What you will do:
Return, verbatim and in full, the records that follow, but not their pictures.

──────── Exercise inputs

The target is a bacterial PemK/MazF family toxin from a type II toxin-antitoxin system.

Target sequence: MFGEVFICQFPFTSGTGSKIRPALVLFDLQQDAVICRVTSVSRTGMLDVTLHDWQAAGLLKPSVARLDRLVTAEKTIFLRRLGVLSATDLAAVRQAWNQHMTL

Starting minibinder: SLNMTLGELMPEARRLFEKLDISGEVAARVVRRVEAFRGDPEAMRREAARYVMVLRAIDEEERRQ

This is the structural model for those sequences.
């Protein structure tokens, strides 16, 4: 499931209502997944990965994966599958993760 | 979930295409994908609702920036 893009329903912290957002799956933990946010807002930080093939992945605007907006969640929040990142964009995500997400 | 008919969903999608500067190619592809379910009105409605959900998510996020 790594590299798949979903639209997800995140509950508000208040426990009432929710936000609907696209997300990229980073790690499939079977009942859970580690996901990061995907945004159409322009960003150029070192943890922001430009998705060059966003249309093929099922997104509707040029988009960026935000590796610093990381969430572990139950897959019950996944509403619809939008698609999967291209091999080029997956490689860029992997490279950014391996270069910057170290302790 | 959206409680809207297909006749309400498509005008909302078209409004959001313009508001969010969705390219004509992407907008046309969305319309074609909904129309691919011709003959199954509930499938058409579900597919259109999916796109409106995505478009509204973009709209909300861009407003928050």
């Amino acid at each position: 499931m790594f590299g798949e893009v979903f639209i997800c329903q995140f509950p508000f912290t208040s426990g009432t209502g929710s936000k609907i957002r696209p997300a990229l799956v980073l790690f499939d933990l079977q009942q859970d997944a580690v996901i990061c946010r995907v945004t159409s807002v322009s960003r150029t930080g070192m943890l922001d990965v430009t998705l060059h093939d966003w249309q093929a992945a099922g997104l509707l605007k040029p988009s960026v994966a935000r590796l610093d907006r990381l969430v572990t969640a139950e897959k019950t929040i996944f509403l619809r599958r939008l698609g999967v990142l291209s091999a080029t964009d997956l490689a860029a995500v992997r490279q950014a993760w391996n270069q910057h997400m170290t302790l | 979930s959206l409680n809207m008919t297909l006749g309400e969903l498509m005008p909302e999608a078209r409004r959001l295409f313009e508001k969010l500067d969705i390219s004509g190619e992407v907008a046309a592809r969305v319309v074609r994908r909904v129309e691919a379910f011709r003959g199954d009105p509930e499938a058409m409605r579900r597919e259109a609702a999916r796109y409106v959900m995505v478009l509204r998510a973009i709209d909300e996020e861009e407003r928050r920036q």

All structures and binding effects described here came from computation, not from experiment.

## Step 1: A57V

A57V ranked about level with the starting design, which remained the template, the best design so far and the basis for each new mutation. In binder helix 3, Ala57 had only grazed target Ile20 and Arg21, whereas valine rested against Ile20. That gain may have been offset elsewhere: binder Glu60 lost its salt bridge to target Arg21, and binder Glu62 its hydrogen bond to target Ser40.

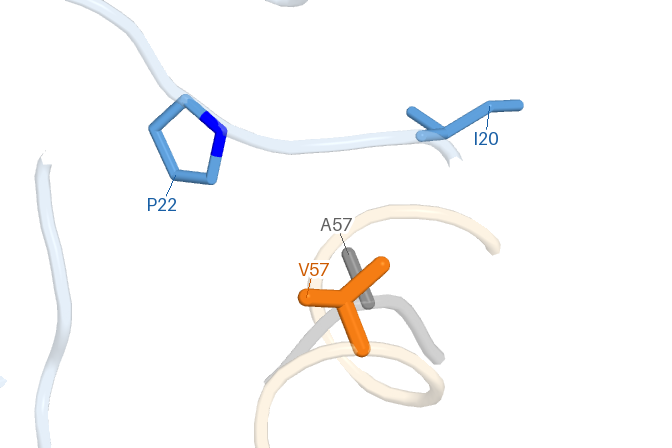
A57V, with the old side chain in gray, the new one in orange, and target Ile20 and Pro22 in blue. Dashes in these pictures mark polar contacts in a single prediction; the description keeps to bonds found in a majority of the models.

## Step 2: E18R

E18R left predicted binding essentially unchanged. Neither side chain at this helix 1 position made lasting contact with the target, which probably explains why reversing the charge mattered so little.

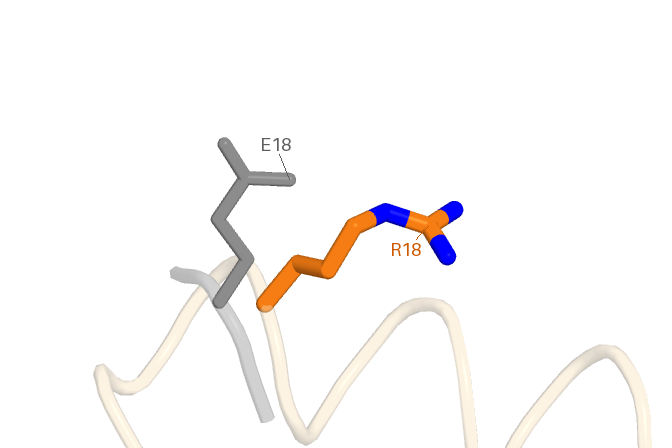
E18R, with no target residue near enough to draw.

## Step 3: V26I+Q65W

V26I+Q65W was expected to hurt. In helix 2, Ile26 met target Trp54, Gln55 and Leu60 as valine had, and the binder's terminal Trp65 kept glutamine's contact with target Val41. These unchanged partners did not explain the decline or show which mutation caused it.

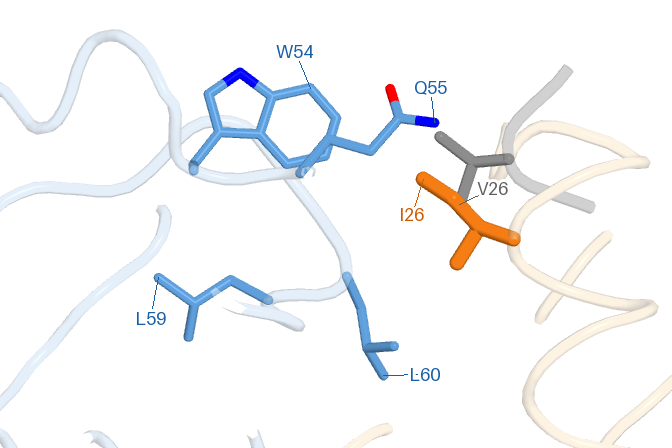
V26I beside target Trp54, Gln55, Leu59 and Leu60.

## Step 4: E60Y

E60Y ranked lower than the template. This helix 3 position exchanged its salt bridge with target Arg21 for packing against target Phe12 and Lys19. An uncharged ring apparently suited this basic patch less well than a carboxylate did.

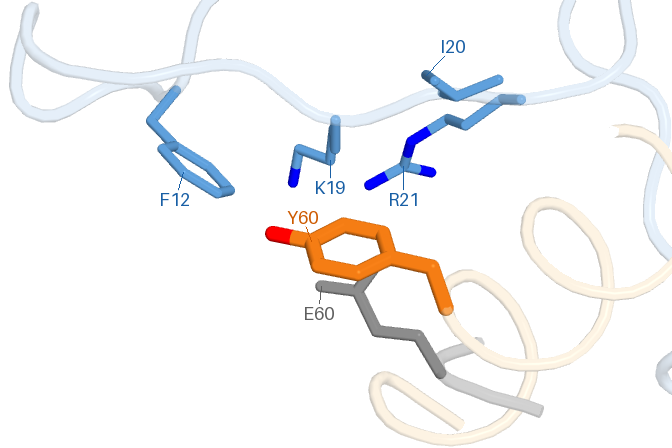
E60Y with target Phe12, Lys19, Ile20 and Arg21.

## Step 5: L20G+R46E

────────────────

Response area:
The target is a bacterial PemK/MazF family toxin from a type II toxin-antitoxin system.

Target sequence: MFGEVFICQFPFTSGTGSKIRPALVLFDLQQDAVICRVTSVSRTGMLDVTLHDWQAAGLLKPSVARLDRLVTAEKTIFLRRLGVLSATDLAAVRQAWNQHMTL

Starting minibinder: SLNMTLGELMPEARRLFEKLDISGEVAARVVRRVEAFRGDPEAMRREAARYVMVLRAIDEEERRQ

This is the structural model for those sequences.
């Protein structure tokens, strides 16, 4: 499931209502997944990965994966599958993760 | 979930295409994908609702920036 893009329903912290957002799956933990946010807002930080093939992945605007907006969640929040990142964009995500997400 | 008919969903999608500067190619592809379910009105409605959900998510996020 790594590299798949979903639209997800995140509950508000208040426990009432929710936000609907696209997300990229980073790690499939079977009942859970580690996901990061995907945004159409322009960003150029070192943890922001430009998705060059966003249309093929099922997104509707040029988009960026935000590796610093990381969430572990139950897959019950996944509403619809939008698609999967291209091999080029997956490689860029992997490279950014391996270069910057170290302790 | 959206409680809207297909006749309400498509005008909302078209409004959001313009508001969010969705390219004509992407907008046309969305319309074609909904129309691919011709003959199954509930499938058409579900597919259109999916796109409106995505478009509204973009709209909300861009407003928050």
């Amino acid at each position: 499931m790594f590299g798949e893009v979903f639209i997800c329903q995140f509950p508000f912290t208040s426990g009432t209502g929710s936000k609907i957002r696209p997300a990229l799956v980073l790690f499939d933990l079977q009942q859970d997944a580690v996901i990061c946010r995907v945004t159409s807002v322009s960003r150029t930080g070192m943890l922001d990965v430009t998705l060059h093939d966003w249309q093929a992945a099922g997104l509707l605007k040029p988009s960026v994966a935000r590796l610093d907006r990381l969430v572990t969640a139950e897959k019950t929040i996944f509403l619809r599958r939008l698609g999967v990142l291209s091999a080029t964009d997956l490689a860029a995500v992997r490279q950014a993760w391996n270069q910057h997400m170290t302790l | 979930s959206l409680n809207m008919t297909l006749g309400e969903l498509m005008p909302e999608a078209r409004r959001l295409f313009e508001k969010l500067d969705i390219s004509g190619e992407v907008a046309a592809r969305v319309v074609r994908r909904v129309e691919a379910f011709r003959g199954d009105p509930e499938a058409m409605r579900r597919e259109a609702a999916r796109y409106v959900m995505v478009l509204r998510a973009i709209d909300e996020e861009e407003r928050r920036q």

All structures and binding effects described here came from computation, not from experiment.

## Step 1: A57V

A57V ranked about level with the starting design, which remained the template, the best design so far and the basis for each new mutation. In binder helix 3, Ala57 had only grazed target Ile20 and Arg21, whereas valine rested against Ile20. That gain may have been offset elsewhere: binder Glu60 lost its salt bridge to target Arg21, and binder Glu62 its hydrogen bond to target Ser40.

A57V, with the old side chain in gray, the new one in orange, and target Ile20 and Pro22 in blue. Dashes in these pictures mark polar contacts in a single prediction; the description keeps to bonds found in a majority of the models.

## Step 2: E18R

E18R left predicted binding essentially unchanged. Neither side chain at this helix 1 position made lasting contact with the target, which probably explains why reversing the charge mattered so little.

E18R, with no target residue near enough to draw.

## Step 3: V26I+Q65W

V26I+Q65W was expected to hurt. In helix 2, Ile26 met target Trp54, Gln55 and Leu60 as valine had, and the binder's terminal Trp65 kept glutamine's contact with target Val41. These unchanged partners did not explain the decline or show which mutation caused it.

V26I beside target Trp54, Gln55, Leu59 and Leu60.

## Step 4: E60Y

E60Y ranked lower than the template. This helix 3 position exchanged its salt bridge with target Arg21 for packing against target Phe12 and Lys19. An uncharged ring apparently suited this basic patch less well than a carboxylate did.

E60Y with target Phe12, Lys19, Ile20 and Arg21.

## Step 5: L20G+R46E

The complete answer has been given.